I only remember seeing it a few times, heck I may even just remember it because hearing the rest of the family talk about it. It's a family story, you remember how.... Supposedly that bird hung around there for several years and it would show up when grampa had reason to sit out side for long, he was the only one it would get close to.
 

Redbow

Senior Member
My Grandpa was born in 1892 and my Grandma in 1898, both of them used to tell us grandkids about the depression and how bad it was for many folks, especially the town people..My Grandparents lived on and ran the family farm so they could raise what they needed to eat, veggies, Hogs and Chickens..Grandma sold eggs in town for a few cents a dozen and at times bartered for her coffee, flour and sugar. They also sold a ham or shoulder every once in a while for a few dollars. Even after I came along in 1946 my Grandparents still talked about how hard times were during the great depression...Grandpa never would put a dime in any bank, he knew a few folks back then who lost everything they had when the banks were closed during that era..We always grew tobacco, cotton and corn for the livestock. Grandpa and Grandma finally got electric lights in 1955...Grandpa didn't enjoy that for long, he passed on in 1958, I still miss that old man today..
 

CAnderson

Senior Member
Both my grandpas worked together in Centre, Alabama on the highway crew for the county on the tar wagon. It was a job where they had to spray hot tar on the highway out of a mule drawn boiler.
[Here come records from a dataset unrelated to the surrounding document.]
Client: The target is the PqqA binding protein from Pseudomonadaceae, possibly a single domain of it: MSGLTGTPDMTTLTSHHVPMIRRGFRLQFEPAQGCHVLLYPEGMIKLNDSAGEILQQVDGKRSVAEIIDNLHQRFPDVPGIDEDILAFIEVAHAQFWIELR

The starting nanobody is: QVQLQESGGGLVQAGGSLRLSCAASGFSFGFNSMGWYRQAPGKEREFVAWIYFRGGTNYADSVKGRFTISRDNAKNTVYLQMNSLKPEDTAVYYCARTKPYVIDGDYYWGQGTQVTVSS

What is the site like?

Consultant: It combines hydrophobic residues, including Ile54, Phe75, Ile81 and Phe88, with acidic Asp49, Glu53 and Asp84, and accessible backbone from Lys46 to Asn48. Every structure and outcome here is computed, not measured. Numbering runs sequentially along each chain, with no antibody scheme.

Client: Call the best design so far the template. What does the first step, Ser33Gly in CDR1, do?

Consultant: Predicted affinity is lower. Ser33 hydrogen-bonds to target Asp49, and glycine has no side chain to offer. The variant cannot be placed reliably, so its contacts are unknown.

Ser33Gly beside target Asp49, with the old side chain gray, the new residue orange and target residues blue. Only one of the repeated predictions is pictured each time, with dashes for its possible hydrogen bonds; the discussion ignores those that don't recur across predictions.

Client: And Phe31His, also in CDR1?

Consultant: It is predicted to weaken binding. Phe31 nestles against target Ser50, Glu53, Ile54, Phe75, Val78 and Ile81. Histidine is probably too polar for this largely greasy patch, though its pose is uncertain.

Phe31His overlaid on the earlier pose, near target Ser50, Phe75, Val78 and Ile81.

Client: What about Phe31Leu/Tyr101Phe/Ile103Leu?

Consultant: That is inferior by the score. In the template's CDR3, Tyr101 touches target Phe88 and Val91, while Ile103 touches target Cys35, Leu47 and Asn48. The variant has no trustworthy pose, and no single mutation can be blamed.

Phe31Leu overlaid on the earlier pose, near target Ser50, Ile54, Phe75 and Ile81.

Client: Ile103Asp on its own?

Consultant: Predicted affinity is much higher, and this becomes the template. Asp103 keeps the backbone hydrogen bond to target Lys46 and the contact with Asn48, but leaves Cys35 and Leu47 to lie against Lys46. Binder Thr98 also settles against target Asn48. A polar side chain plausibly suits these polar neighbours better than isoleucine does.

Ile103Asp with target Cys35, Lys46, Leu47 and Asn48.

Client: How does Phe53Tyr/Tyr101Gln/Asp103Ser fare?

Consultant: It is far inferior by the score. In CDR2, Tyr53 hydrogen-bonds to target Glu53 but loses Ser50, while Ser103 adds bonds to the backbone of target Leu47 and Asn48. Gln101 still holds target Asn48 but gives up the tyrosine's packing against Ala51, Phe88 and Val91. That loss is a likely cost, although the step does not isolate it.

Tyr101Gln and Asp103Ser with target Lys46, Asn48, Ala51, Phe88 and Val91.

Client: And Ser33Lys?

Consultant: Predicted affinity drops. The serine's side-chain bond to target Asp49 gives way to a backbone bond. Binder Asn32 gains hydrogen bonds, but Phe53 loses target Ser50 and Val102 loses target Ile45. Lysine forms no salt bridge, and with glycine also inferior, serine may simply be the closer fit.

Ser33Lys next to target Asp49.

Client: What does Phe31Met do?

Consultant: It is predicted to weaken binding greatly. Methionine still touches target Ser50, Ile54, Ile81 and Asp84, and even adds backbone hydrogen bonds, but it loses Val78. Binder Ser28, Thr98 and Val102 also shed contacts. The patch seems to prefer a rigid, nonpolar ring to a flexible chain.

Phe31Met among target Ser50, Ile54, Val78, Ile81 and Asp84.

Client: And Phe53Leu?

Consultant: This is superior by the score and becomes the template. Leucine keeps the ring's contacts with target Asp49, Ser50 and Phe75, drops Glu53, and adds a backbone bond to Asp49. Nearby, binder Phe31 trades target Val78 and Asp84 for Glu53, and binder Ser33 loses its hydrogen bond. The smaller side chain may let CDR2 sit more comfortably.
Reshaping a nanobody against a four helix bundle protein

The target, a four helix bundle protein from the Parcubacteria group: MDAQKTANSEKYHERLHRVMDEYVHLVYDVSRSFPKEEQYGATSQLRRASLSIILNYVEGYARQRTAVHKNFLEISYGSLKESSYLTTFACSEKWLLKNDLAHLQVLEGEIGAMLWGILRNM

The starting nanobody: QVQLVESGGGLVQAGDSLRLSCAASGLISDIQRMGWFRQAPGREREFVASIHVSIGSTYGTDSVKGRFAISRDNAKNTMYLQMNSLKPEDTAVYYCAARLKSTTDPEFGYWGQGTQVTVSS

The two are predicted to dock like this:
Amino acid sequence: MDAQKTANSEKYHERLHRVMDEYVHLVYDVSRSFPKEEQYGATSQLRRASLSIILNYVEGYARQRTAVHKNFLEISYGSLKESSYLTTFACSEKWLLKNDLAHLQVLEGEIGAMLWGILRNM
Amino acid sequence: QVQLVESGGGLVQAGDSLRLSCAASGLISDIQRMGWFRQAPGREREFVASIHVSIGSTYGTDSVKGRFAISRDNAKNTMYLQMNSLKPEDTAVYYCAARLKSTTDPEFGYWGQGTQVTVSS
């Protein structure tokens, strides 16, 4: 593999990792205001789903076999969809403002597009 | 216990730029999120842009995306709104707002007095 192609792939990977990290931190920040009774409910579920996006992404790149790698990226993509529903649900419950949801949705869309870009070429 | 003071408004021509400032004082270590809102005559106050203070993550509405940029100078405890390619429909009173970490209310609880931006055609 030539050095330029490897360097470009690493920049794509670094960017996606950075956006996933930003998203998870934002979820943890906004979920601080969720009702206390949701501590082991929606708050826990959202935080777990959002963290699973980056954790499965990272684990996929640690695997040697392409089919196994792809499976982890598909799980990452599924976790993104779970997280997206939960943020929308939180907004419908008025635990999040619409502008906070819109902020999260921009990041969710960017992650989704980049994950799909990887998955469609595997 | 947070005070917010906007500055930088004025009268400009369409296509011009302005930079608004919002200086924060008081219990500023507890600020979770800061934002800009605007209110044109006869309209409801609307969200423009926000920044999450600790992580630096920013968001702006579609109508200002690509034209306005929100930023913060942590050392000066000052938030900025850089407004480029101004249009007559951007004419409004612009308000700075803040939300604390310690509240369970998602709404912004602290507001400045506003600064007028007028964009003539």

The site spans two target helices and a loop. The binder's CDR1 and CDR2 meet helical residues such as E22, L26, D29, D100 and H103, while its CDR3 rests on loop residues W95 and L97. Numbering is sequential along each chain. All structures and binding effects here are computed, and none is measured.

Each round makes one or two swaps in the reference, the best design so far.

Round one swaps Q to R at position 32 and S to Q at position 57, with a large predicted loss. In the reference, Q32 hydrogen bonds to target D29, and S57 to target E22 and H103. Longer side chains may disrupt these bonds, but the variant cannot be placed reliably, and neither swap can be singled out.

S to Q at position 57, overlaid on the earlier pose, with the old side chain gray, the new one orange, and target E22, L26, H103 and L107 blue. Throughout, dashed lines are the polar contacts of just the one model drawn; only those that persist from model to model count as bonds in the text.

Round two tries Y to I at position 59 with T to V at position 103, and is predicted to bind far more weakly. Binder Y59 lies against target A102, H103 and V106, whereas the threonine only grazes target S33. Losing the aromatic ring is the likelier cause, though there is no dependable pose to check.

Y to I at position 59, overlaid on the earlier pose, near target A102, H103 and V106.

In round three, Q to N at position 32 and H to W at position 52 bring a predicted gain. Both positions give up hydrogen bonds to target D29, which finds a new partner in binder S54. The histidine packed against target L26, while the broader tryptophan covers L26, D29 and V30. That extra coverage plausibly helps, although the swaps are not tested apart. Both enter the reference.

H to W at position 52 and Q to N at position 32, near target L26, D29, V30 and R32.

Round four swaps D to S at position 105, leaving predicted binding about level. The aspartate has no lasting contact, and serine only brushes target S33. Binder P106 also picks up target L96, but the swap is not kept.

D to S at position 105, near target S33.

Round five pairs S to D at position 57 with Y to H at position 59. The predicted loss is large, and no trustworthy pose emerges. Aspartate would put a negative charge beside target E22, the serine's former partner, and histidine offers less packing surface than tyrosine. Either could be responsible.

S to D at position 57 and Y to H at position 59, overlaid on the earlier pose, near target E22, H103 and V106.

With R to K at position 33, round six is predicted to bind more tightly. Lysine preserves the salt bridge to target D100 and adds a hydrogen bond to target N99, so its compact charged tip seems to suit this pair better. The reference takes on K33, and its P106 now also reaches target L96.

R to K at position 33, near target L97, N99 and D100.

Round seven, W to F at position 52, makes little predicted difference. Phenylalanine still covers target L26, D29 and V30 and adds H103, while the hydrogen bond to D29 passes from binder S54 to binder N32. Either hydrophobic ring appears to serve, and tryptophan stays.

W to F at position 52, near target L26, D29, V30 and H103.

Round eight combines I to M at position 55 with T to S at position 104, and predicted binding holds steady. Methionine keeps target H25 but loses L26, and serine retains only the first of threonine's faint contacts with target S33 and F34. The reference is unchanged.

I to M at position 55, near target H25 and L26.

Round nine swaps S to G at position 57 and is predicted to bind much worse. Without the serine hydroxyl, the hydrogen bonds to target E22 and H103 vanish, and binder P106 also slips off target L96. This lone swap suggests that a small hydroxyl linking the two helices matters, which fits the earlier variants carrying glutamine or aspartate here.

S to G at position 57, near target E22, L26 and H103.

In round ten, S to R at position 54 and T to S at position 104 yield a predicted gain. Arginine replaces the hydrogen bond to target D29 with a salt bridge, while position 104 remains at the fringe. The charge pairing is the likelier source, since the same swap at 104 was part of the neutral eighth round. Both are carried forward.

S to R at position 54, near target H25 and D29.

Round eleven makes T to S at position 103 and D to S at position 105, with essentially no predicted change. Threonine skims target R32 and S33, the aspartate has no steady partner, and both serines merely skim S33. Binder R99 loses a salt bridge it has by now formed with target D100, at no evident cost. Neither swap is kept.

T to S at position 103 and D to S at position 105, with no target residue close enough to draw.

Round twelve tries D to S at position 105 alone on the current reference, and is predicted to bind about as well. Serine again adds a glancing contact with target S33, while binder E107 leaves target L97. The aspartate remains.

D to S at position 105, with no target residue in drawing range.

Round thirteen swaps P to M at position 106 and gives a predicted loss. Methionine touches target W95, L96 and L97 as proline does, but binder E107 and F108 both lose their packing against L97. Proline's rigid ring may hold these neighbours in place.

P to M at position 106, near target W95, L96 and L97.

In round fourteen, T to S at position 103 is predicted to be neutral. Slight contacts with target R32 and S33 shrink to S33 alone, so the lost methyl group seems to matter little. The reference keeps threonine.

I was told they would quit the job to pick crops when it was harvest time for cotton or beans, but the job was always there when they went back because no one else would take it. Only one was still around when I was born and I still remember the scars he had all over his arms and back from the tar, along with a wide deep scar on the top of his head from when the tar bubbled out of the boiler. The one that passed before I was born had more scars from when the boiler exploded and covered him in tar from head to waist on his back. My mom said it happened on a Thursday and he had to lay on his stomach for days until they could slowly peel it all off, but he was back on the job on Monday.
I have pictures of the house my dad grew up in that showed it as a two story with one big room on the second floor that all 8 kids slept in. But when the house needed new siding they could only afford to do the first floor so they cut the second floor off and dropped the roof down. I always thought they were joking until I helped redo the siding when I was a teenager and found the saw marks and cut down wall studs.
My great grandmother, born in 1910, lived to 96 and had 13 kids. She ate bacon every morning, had fatback in every green or bean she cooked, dipped snuff until 94, and hadn't been to the doctor in 50+ years until a neighbors dog jumped up on her when she was in her 2 acre garden that she planted every year, by hand, and broke both her hips at 92. We would go to her house a few weeks every year around the holidays and she would work me and my brother harder then I'd ever worked and we still couldn't keep up with her. She outlived half her kids, and few grand kids.